== Segment start ==

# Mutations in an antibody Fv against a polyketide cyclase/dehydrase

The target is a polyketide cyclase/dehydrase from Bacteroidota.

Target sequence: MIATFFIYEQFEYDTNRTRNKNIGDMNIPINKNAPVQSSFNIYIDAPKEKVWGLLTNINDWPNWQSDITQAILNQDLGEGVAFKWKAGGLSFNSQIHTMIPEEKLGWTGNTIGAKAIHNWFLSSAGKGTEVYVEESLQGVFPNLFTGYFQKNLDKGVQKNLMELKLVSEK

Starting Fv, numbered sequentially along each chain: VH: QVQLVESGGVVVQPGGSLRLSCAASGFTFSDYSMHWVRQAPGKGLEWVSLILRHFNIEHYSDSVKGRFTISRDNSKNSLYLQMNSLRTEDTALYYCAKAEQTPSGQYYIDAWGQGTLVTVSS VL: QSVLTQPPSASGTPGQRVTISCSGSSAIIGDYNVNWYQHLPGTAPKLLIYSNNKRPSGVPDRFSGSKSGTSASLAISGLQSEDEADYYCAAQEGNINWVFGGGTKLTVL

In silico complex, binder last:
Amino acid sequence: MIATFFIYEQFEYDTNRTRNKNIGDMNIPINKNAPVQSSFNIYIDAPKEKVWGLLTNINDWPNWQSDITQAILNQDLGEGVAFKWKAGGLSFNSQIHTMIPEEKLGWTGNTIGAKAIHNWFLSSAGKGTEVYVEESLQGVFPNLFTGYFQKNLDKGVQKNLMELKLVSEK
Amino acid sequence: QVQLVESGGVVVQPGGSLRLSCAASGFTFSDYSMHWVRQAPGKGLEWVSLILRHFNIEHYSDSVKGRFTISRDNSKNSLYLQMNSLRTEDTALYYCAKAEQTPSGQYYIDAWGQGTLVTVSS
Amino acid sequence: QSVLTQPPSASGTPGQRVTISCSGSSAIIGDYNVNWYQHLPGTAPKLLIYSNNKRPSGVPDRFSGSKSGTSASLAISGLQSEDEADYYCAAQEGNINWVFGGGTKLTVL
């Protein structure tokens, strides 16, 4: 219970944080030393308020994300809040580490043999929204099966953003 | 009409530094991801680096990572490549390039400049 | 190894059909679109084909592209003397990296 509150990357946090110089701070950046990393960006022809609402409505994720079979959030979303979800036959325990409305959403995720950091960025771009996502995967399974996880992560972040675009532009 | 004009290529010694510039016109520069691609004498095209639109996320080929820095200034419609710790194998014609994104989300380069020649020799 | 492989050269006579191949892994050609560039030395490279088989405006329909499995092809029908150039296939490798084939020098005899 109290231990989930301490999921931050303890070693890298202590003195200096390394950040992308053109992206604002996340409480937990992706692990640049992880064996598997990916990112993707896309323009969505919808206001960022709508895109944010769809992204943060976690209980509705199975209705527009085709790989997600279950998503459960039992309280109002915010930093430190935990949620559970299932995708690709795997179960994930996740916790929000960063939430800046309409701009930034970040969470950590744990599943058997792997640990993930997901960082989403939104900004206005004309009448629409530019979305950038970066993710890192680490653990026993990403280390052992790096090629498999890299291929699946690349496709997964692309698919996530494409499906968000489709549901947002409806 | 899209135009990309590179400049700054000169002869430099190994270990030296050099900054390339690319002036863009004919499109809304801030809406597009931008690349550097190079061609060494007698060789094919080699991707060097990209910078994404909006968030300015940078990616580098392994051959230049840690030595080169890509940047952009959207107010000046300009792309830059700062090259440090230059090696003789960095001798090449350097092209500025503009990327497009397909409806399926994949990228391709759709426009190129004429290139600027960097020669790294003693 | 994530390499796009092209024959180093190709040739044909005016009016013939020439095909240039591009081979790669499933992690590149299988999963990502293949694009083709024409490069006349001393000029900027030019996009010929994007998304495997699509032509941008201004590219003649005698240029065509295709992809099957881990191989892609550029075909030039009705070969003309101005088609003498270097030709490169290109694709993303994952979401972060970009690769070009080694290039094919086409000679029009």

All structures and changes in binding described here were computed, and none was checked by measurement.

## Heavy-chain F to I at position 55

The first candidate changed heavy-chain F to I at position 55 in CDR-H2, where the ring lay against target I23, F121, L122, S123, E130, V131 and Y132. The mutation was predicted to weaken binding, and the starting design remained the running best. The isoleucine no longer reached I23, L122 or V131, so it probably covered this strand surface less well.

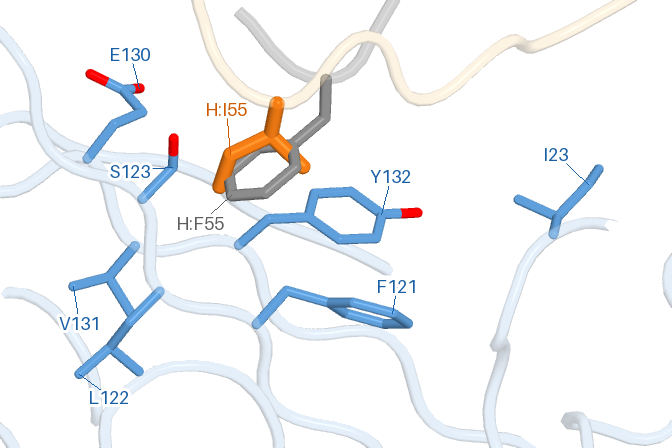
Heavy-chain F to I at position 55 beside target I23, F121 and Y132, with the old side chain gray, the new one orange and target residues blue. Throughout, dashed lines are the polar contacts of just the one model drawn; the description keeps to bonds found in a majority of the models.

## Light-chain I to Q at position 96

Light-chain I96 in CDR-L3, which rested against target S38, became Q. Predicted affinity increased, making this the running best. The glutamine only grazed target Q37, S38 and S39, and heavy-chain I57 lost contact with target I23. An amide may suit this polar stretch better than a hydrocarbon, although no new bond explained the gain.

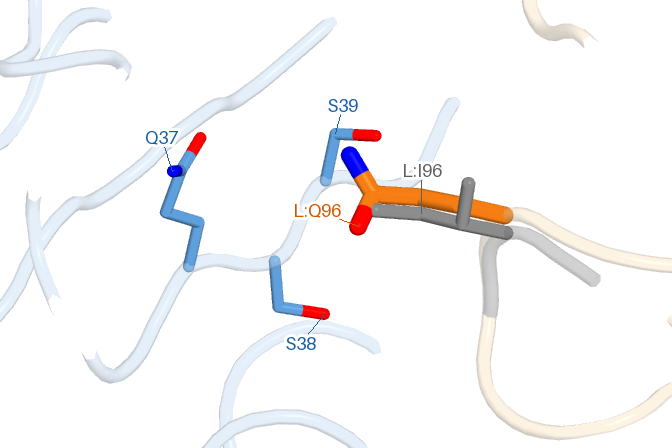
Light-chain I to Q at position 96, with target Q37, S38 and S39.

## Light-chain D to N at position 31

== Segment end ==

◆ **WHAT YOU ARE ASKED TO DO**
Your task is to copy each line of the listing that holds the word "polyketide".

◆ **REPLY**
# Mutations in an antibody Fv against a polyketide cyclase/dehydrase
The target is a polyketide cyclase/dehydrase from Bacteroidota.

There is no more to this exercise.